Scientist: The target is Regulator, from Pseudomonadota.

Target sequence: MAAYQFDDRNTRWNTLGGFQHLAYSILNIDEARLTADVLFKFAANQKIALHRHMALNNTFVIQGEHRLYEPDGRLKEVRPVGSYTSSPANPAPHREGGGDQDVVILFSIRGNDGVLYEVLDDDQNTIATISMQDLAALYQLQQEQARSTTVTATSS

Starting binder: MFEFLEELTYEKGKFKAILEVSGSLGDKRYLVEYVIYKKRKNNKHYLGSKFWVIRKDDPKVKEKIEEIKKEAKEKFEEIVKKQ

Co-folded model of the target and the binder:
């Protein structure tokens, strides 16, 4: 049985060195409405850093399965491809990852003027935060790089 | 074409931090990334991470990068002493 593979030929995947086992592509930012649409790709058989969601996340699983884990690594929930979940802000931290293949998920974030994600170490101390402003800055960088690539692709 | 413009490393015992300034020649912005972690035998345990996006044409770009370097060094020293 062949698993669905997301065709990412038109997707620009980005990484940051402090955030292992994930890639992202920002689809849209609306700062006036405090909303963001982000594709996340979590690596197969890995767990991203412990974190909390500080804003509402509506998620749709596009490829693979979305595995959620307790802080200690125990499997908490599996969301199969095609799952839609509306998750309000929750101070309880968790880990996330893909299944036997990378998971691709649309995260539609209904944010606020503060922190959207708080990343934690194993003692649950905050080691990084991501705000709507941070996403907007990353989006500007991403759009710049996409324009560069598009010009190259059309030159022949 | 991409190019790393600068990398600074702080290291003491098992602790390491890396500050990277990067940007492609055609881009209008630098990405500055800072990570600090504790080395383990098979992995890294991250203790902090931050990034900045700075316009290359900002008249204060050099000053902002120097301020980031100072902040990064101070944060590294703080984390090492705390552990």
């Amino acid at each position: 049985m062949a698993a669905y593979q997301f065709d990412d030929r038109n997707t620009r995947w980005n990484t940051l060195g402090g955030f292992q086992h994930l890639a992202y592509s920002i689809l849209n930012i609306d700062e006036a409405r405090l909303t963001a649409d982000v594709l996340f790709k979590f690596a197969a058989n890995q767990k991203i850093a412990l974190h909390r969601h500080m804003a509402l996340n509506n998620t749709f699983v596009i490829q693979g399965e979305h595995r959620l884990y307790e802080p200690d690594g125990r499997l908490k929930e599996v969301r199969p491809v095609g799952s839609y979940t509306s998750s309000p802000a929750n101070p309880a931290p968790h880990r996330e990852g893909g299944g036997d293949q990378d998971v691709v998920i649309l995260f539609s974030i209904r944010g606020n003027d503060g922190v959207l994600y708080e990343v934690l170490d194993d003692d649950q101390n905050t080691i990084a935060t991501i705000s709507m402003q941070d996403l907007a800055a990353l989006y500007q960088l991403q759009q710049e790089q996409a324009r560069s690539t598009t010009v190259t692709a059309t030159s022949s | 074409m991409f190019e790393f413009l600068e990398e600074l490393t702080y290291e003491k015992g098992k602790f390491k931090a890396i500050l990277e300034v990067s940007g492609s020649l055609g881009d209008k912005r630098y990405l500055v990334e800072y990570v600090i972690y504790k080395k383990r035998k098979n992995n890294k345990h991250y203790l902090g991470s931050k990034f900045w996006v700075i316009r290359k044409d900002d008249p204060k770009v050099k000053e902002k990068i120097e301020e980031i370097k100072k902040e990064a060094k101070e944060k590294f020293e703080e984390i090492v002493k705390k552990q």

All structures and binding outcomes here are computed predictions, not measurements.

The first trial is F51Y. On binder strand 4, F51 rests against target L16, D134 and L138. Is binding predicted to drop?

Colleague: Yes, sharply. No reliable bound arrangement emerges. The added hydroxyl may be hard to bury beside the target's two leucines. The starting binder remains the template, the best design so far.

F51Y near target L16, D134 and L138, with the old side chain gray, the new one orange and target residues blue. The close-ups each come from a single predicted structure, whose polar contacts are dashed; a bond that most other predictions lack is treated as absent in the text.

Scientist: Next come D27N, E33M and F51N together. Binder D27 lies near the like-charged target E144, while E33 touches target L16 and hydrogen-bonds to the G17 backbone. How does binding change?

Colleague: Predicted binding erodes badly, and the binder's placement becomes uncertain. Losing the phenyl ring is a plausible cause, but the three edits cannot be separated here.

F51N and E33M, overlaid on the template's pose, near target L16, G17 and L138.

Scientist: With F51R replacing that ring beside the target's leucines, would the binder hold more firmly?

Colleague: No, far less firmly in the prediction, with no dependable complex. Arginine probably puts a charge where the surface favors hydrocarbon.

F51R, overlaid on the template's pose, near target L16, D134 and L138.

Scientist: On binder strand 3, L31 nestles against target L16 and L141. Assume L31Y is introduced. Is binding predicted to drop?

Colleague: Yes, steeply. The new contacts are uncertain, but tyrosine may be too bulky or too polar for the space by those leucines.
··········
Return the records in full, exactly as they read.

#### Answer to the exercise
Scientist: The target is Regulator, from Pseudomonadota.

Target sequence: MAAYQFDDRNTRWNTLGGFQHLAYSILNIDEARLTADVLFKFAANQKIALHRHMALNNTFVIQGEHRLYEPDGRLKEVRPVGSYTSSPANPAPHREGGGDQDVVILFSIRGNDGVLYEVLDDDQNTIATISMQDLAALYQLQQEQARSTTVTATSS

Starting binder: MFEFLEELTYEKGKFKAILEVSGSLGDKRYLVEYVIYKKRKNNKHYLGSKFWVIRKDDPKVKEKIEEIKKEAKEKFEEIVKKQ

Co-folded model of the target and the binder:
């Protein structure tokens, strides 16, 4: 049985060195409405850093399965491809990852003027935060790089 | 074409931090990334991470990068002493 593979030929995947086992592509930012649409790709058989969601996340699983884990690594929930979940802000931290293949998920974030994600170490101390402003800055960088690539692709 | 413009490393015992300034020649912005972690035998345990996006044409770009370097060094020293 062949698993669905997301065709990412038109997707620009980005990484940051402090955030292992994930890639992202920002689809849209609306700062006036405090909303963001982000594709996340979590690596197969890995767990991203412990974190909390500080804003509402509506998620749709596009490829693979979305595995959620307790802080200690125990499997908490599996969301199969095609799952839609509306998750309000929750101070309880968790880990996330893909299944036997990378998971691709649309995260539609209904944010606020503060922190959207708080990343934690194993003692649950905050080691990084991501705000709507941070996403907007990353989006500007991403759009710049996409324009560069598009010009190259059309030159022949 | 991409190019790393600068990398600074702080290291003491098992602790390491890396500050990277990067940007492609055609881009209008630098990405500055800072990570600090504790080395383990098979992995890294991250203790902090931050990034900045700075316009290359900002008249204060050099000053902002120097301020980031100072902040990064101070944060590294703080984390090492705390552990």
């Amino acid at each position: 049985m062949a698993a669905y593979q997301f065709d990412d030929r038109n997707t620009r995947w980005n990484t940051l060195g402090g955030f292992q086992h994930l890639a992202y592509s920002i689809l849209n930012i609306d700062e006036a409405r405090l909303t963001a649409d982000v594709l996340f790709k979590f690596a197969a058989n890995q767990k991203i850093a412990l974190h909390r969601h500080m804003a509402l996340n509506n998620t749709f699983v596009i490829q693979g399965e979305h595995r959620l884990y307790e802080p200690d690594g125990r499997l908490k929930e599996v969301r199969p491809v095609g799952s839609y979940t509306s998750s309000p802000a929750n101070p309880a931290p968790h880990r996330e990852g893909g299944g036997d293949q990378d998971v691709v998920i649309l995260f539609s974030i209904r944010g606020n003027d503060g922190v959207l994600y708080e990343v934690l170490d194993d003692d649950q101390n905050t080691i990084a935060t991501i705000s709507m402003q941070d996403l907007a800055a990353l989006y500007q960088l991403q759009q710049e790089q996409a324009r560069s690539t598009t010009v190259t692709a059309t030159s022949s | 074409m991409f190019e790393f413009l600068e990398e600074l490393t702080y290291e003491k015992g098992k602790f390491k931090a890396i500050l990277e300034v990067s940007g492609s020649l055609g881009d209008k912005r630098y990405l500055v990334e800072y990570v600090i972690y504790k080395k383990r035998k098979n992995n890294k345990h991250y203790l902090g991470s931050k990034f900045w996006v700075i316009r290359k044409d900002d008249p204060k770009v050099k000053e902002k990068i120097e301020e980031i370097k100072k902040e990064a060094k101070e944060k590294f020293e703080e984390i090492v002493k705390k552990q």

All structures and binding outcomes here are computed predictions, not measurements.

The first trial is F51Y. On binder strand 4, F51 rests against target L16, D134 and L138. Is binding predicted to drop?

Colleague: Yes, sharply. No reliable bound arrangement emerges. The added hydroxyl may be hard to bury beside the target's two leucines. The starting binder remains the template, the best design so far.

F51Y near target L16, D134 and L138, with the old side chain gray, the new one orange and target residues blue. The close-ups each come from a single predicted structure, whose polar contacts are dashed; a bond that most other predictions lack is treated as absent in the text.

Scientist: Next come D27N, E33M and F51N together. Binder D27 lies near the like-charged target E144, while E33 touches target L16 and hydrogen-bonds to the G17 backbone. How does binding change?

Colleague: Predicted binding erodes badly, and the binder's placement becomes uncertain. Losing the phenyl ring is a plausible cause, but the three edits cannot be separated here.

F51N and E33M, overlaid on the template's pose, near target L16, G17 and L138.

Scientist: With F51R replacing that ring beside the target's leucines, would the binder hold more firmly?

Colleague: No, far less firmly in the prediction, with no dependable complex. Arginine probably puts a charge where the surface favors hydrocarbon.

F51R, overlaid on the template's pose, near target L16, D134 and L138.

Scientist: On binder strand 3, L31 nestles against target L16 and L141. Assume L31Y is introduced. Is binding predicted to drop?

Colleague: Yes, steeply. The new contacts are uncertain, but tyrosine may be too bulky or too polar for the space by those leucines.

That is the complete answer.